Platform 10 has first and second slots 17, 19, in a horizontal
surface 21 thereof. The slots 17, 19 each permit a top portion of a
respective individual continuous belt 23, 25 to project
therethrough. Belts 23, 25 each have a plurality of individual
track portions 27 over the full extent of the belts 23, 25. The
bottom of guide wall 13 removably fits in adjacent track portions
27 of each of belts 23 and 25 so that guide wall 13 moves with
belts 23, 25 in the direction of arrow A (alternatively, a single
belt can be used). Moreover, as guide wall 13 moves in the
direction of arrow A with the belts 23, 25, the cylindrical portion
13a slides along guide rod 15 to keep the standing orientation of
guide wall 13 in the position shown in FIG. 1.

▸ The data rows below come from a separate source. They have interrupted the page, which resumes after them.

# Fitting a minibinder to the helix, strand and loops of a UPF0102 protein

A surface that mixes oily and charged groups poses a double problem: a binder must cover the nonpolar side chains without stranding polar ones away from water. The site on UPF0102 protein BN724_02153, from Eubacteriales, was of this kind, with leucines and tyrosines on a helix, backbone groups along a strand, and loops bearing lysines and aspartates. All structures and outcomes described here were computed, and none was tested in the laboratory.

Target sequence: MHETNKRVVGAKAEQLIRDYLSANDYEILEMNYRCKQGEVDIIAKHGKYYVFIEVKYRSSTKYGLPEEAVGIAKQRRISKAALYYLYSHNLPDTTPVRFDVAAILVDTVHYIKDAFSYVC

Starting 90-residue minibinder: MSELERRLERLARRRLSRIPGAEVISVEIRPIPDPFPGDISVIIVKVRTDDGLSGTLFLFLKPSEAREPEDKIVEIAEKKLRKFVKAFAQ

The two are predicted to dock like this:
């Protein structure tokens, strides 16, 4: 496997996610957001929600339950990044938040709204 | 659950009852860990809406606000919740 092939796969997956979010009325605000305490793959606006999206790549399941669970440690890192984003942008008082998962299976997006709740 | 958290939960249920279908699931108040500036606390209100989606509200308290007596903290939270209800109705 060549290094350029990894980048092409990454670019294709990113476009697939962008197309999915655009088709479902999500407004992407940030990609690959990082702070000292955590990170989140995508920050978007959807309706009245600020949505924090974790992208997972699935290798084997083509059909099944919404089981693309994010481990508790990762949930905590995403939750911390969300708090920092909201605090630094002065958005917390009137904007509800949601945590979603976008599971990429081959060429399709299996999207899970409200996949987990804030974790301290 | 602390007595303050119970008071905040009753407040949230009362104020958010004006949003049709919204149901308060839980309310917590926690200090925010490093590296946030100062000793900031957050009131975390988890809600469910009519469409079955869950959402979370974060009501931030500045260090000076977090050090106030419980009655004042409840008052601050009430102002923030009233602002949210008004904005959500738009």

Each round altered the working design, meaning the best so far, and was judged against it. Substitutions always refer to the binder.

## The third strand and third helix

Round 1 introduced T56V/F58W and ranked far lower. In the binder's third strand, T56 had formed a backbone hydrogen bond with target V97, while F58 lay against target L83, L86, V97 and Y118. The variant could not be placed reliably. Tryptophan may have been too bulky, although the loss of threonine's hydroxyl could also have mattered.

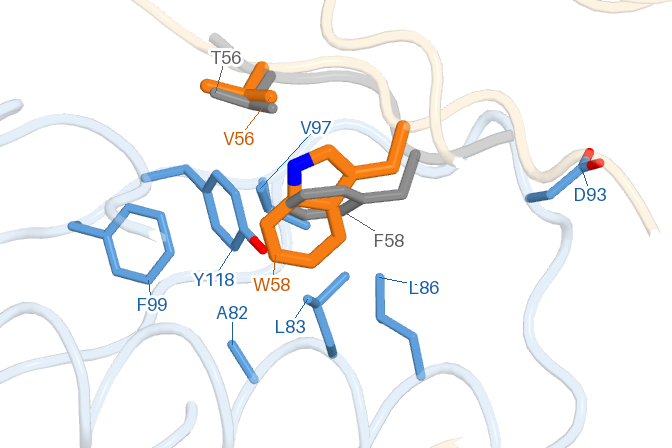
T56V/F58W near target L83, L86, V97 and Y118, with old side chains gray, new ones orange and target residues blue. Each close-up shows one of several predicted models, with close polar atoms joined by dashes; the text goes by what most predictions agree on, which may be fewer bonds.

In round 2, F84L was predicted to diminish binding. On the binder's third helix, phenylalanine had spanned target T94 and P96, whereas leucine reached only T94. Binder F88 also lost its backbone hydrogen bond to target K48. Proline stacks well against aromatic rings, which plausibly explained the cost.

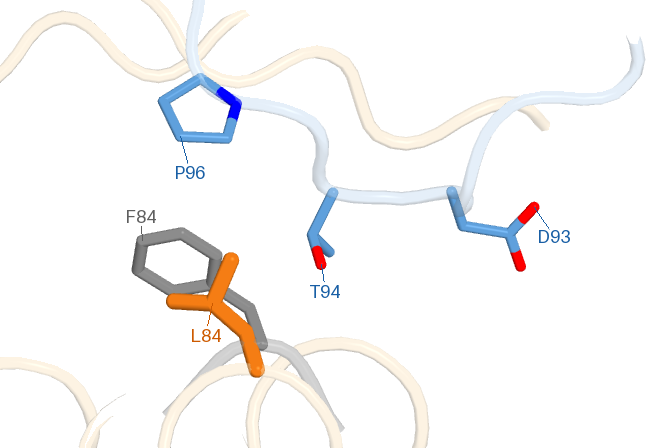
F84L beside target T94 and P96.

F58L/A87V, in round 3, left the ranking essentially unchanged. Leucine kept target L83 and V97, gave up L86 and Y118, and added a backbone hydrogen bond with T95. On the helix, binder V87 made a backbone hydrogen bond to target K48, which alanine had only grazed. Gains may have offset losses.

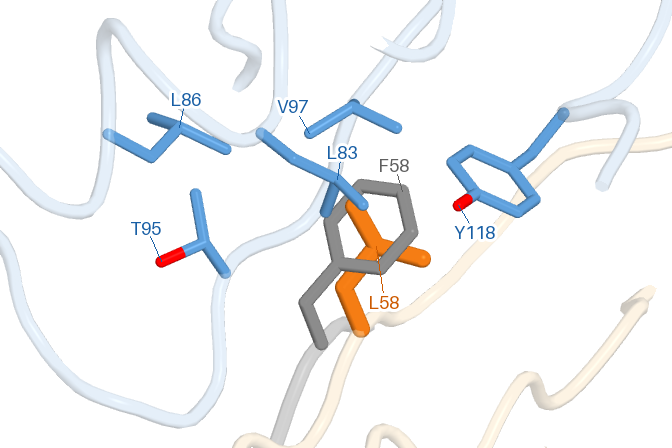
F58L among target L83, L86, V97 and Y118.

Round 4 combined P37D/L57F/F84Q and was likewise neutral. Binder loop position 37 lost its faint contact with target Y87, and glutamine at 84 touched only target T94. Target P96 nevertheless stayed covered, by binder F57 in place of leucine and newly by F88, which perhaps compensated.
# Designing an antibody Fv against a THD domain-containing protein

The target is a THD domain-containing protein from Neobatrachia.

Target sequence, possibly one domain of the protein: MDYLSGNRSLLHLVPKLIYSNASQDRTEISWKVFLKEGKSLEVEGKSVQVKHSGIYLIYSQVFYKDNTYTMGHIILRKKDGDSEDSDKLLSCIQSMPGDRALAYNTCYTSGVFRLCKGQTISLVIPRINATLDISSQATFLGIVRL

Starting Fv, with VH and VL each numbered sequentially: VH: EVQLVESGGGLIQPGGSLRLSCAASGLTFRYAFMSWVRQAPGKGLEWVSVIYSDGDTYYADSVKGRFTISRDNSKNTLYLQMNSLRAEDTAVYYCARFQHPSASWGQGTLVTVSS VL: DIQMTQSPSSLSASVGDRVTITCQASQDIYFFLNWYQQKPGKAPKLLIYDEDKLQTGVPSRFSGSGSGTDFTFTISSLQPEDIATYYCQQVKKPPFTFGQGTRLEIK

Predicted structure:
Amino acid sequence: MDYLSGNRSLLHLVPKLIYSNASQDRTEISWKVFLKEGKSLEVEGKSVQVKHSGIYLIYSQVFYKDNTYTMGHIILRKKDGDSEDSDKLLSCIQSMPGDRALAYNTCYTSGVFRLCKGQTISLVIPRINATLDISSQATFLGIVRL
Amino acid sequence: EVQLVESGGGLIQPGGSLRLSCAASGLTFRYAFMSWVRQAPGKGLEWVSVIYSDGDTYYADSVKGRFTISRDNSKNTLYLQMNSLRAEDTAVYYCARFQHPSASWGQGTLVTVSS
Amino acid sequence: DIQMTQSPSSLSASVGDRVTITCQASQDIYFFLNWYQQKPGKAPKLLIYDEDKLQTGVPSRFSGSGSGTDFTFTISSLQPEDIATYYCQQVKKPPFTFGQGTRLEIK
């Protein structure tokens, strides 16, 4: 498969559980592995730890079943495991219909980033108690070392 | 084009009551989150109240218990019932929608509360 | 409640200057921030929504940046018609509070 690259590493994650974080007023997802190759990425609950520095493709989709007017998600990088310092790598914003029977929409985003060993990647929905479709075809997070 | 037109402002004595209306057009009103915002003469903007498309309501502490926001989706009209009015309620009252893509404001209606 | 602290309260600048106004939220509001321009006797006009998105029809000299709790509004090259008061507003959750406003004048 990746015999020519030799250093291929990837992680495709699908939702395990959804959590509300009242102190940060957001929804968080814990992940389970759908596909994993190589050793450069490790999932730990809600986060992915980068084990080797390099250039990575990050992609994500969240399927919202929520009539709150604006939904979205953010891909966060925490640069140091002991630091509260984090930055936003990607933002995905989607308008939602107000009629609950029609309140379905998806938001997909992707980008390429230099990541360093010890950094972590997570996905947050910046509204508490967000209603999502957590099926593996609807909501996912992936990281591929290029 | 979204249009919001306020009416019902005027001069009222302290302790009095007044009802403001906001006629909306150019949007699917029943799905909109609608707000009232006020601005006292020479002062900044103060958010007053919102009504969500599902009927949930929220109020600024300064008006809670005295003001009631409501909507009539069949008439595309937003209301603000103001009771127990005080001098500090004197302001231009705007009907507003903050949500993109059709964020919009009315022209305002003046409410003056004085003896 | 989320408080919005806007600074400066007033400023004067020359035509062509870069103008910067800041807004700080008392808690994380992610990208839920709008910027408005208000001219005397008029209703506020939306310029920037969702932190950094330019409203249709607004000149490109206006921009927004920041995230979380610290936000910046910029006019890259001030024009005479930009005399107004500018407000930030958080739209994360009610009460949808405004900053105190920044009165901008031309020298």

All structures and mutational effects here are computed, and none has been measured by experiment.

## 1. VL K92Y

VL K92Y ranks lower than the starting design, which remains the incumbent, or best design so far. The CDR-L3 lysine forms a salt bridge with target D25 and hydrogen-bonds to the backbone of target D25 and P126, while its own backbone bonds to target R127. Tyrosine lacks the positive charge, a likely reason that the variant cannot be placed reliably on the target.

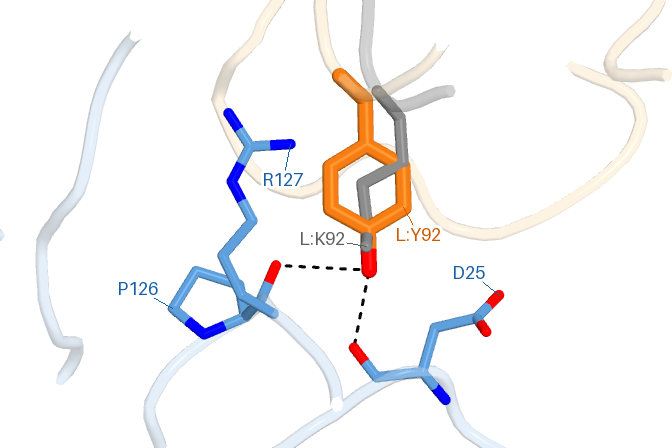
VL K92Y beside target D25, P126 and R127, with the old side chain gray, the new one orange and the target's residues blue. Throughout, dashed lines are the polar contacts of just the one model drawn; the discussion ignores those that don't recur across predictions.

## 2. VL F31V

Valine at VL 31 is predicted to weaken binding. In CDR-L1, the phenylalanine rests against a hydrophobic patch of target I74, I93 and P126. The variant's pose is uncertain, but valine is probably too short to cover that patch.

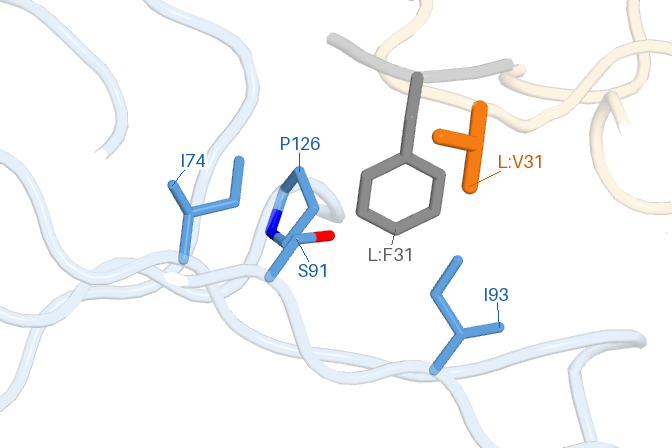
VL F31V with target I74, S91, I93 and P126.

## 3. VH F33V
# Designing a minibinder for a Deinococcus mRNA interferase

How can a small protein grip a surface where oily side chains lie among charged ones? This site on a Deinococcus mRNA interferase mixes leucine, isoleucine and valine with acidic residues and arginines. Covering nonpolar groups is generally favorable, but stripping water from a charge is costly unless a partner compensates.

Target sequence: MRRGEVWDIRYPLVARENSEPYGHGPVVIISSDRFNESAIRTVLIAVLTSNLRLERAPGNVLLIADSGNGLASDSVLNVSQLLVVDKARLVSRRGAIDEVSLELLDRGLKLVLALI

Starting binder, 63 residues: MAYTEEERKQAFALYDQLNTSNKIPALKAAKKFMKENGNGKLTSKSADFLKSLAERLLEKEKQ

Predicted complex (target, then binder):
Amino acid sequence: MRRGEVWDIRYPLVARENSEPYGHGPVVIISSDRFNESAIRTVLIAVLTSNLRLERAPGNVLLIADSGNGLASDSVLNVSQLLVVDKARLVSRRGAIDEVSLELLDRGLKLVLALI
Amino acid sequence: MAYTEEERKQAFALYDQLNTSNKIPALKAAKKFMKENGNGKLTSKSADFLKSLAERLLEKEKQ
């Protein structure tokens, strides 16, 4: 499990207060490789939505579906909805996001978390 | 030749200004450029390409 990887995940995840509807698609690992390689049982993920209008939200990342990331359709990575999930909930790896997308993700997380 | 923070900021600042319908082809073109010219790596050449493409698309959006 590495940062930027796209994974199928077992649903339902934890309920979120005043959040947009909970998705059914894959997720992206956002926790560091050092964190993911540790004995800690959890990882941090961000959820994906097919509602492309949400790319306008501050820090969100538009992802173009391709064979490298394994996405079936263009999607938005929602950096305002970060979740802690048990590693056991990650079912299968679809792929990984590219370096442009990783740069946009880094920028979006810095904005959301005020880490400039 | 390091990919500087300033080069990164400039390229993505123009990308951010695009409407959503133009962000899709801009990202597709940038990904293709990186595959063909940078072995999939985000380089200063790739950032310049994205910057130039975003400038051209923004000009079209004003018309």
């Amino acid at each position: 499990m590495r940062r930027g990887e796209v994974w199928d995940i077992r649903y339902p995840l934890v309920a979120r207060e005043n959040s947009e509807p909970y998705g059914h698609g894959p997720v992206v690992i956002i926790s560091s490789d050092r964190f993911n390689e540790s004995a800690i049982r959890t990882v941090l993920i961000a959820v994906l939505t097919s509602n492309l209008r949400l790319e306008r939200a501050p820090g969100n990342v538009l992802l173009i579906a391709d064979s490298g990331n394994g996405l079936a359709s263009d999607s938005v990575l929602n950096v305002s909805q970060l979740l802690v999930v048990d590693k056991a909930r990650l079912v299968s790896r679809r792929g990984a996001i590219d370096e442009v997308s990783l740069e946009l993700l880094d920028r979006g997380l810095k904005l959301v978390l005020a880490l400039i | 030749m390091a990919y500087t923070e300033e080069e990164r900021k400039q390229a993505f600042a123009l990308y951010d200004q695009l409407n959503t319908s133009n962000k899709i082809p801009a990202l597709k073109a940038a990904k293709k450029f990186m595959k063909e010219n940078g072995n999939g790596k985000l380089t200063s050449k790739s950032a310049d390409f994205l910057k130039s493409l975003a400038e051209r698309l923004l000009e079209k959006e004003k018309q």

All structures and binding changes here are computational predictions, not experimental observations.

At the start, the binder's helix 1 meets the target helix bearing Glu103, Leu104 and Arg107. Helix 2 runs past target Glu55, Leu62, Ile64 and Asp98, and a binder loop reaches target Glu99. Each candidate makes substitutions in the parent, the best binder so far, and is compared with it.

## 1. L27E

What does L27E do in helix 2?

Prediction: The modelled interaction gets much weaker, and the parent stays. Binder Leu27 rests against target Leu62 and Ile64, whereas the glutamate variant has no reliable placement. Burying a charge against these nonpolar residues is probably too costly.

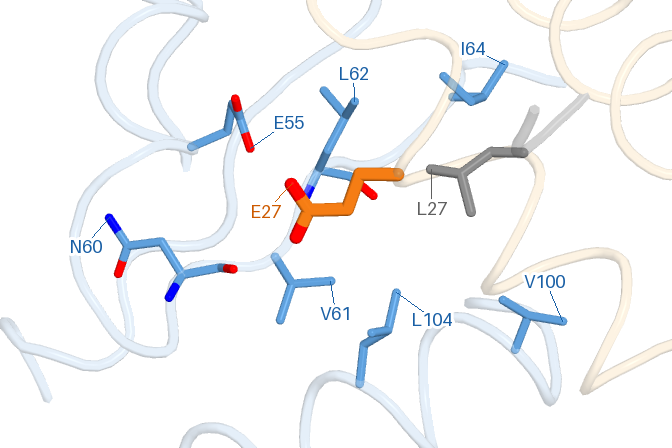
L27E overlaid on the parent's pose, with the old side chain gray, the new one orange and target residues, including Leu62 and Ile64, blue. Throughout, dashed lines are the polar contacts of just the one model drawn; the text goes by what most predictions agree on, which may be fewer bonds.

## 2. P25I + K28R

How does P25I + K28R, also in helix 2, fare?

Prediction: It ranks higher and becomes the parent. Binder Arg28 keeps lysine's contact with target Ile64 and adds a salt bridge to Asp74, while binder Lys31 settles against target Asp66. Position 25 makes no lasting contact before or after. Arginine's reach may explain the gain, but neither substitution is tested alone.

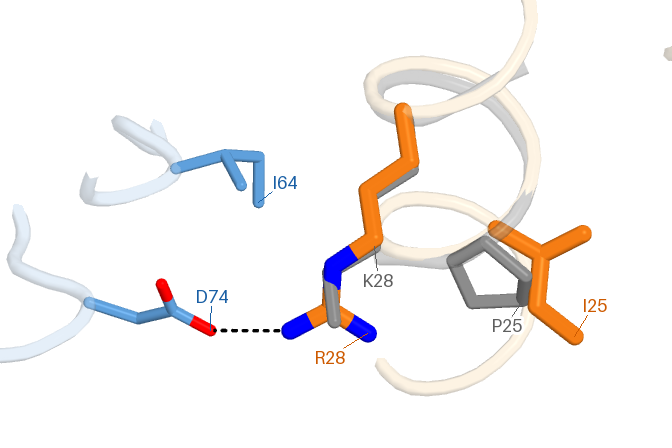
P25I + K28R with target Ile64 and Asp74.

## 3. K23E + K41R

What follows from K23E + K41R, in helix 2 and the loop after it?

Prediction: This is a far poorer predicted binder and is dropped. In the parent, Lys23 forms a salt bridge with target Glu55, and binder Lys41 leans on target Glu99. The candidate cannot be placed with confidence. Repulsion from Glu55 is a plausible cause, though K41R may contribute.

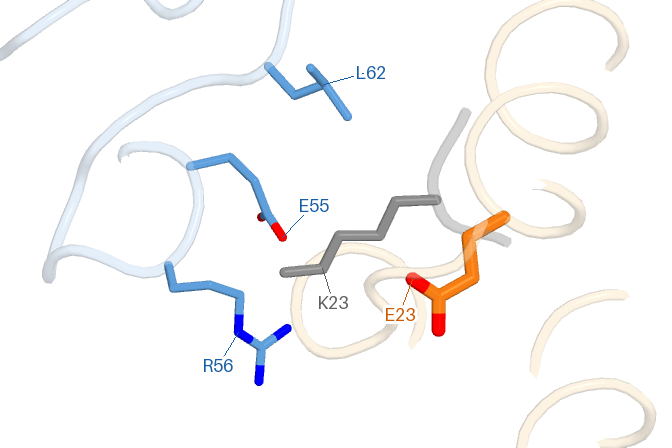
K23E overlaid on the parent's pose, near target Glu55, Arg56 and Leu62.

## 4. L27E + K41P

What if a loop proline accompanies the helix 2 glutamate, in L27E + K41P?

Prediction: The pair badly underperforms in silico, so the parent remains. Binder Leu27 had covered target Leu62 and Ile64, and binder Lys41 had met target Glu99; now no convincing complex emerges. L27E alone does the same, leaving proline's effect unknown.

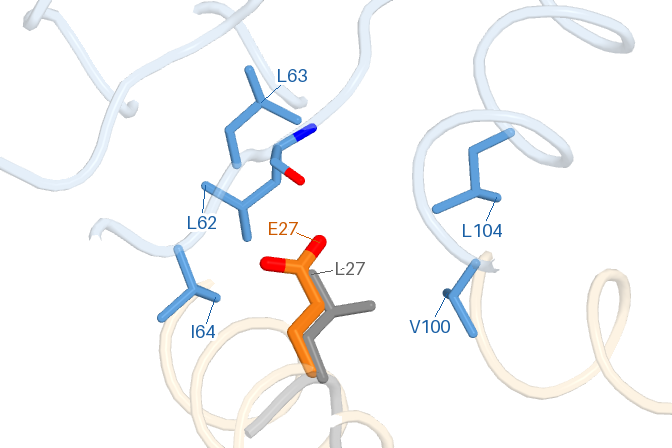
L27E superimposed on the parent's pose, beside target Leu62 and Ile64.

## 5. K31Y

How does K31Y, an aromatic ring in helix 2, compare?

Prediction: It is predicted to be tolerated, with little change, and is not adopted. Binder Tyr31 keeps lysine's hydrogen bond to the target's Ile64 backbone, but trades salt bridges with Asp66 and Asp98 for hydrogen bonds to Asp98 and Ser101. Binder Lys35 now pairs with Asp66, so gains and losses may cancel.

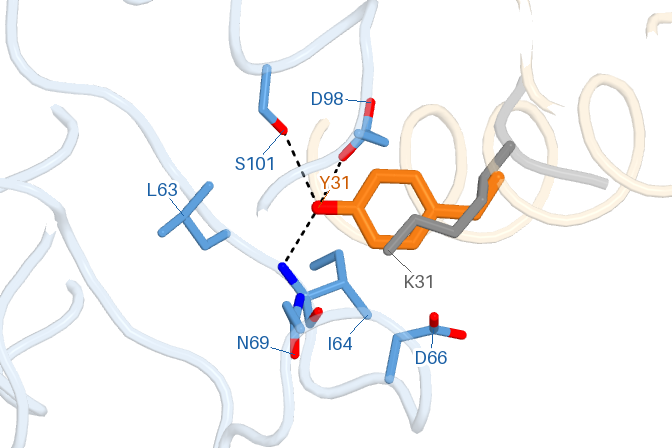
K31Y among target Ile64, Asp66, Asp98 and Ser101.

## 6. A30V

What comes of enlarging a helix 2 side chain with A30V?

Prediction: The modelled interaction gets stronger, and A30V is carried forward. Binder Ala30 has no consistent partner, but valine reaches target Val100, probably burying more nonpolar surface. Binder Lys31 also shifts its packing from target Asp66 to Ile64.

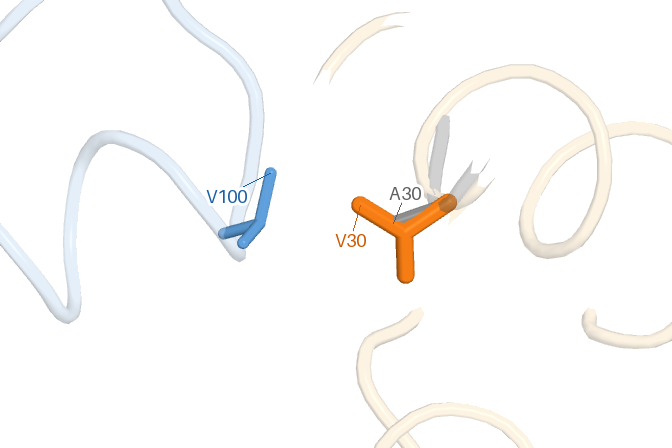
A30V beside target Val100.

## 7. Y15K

Continuous belts 23, 25 are mounted in a conventional manner around
a pulley at each end (not shown). One pulley is an idler pulley
while the other is driven by a motor 29. The motor 29 drives a
common shaft (not shown) connected to the drive pulleys of each of
the belts 23, 25 such that the belts 23, 25 will be driven at the
same velocity to move around their respective idler and driven
pulleys. Thus, as the belts 23, 25 move around the pulleys in the
direction of arrow A, the guide wall 13 moves therewith so that the
entire stack of mixed mail 5 is moved toward a nudger wall 31. As
will be discussed in more detail below, the stack of mixed mail 5
will have individual mailpieces 3 moved from the stack downstream
so that the stack of mixed mailpieces is continuously reduced in
size. When the guide wall 13 has been moved to a point where it is
desirable to add additional pieces of mixed mail to the stack, the
guide wall 13 can be lifted out of the individual tracks 27 of the
belts 23, 25 by pulling the guide wall 13 up to rotate, via the
cylindrical portion 13a, about the guide rod 15. Once the bottom of
the guide wall 13 is clear of the individual tracks 27 of the belts
23, 25, it can be slid backward in the opposite direction from that
of arrow A and placed in a desired position to receive additional
mixed mail.
Referring to FIGS. 1, 2, and 3, nudger wall 31 includes a plurality
of rollers 33 mounted therein in a conventional manner to be freely
rotatable. Furthermore, nudger wall 31 has a cutout 35 in a lower
corner thereof through which driven nudger rollers 37 project.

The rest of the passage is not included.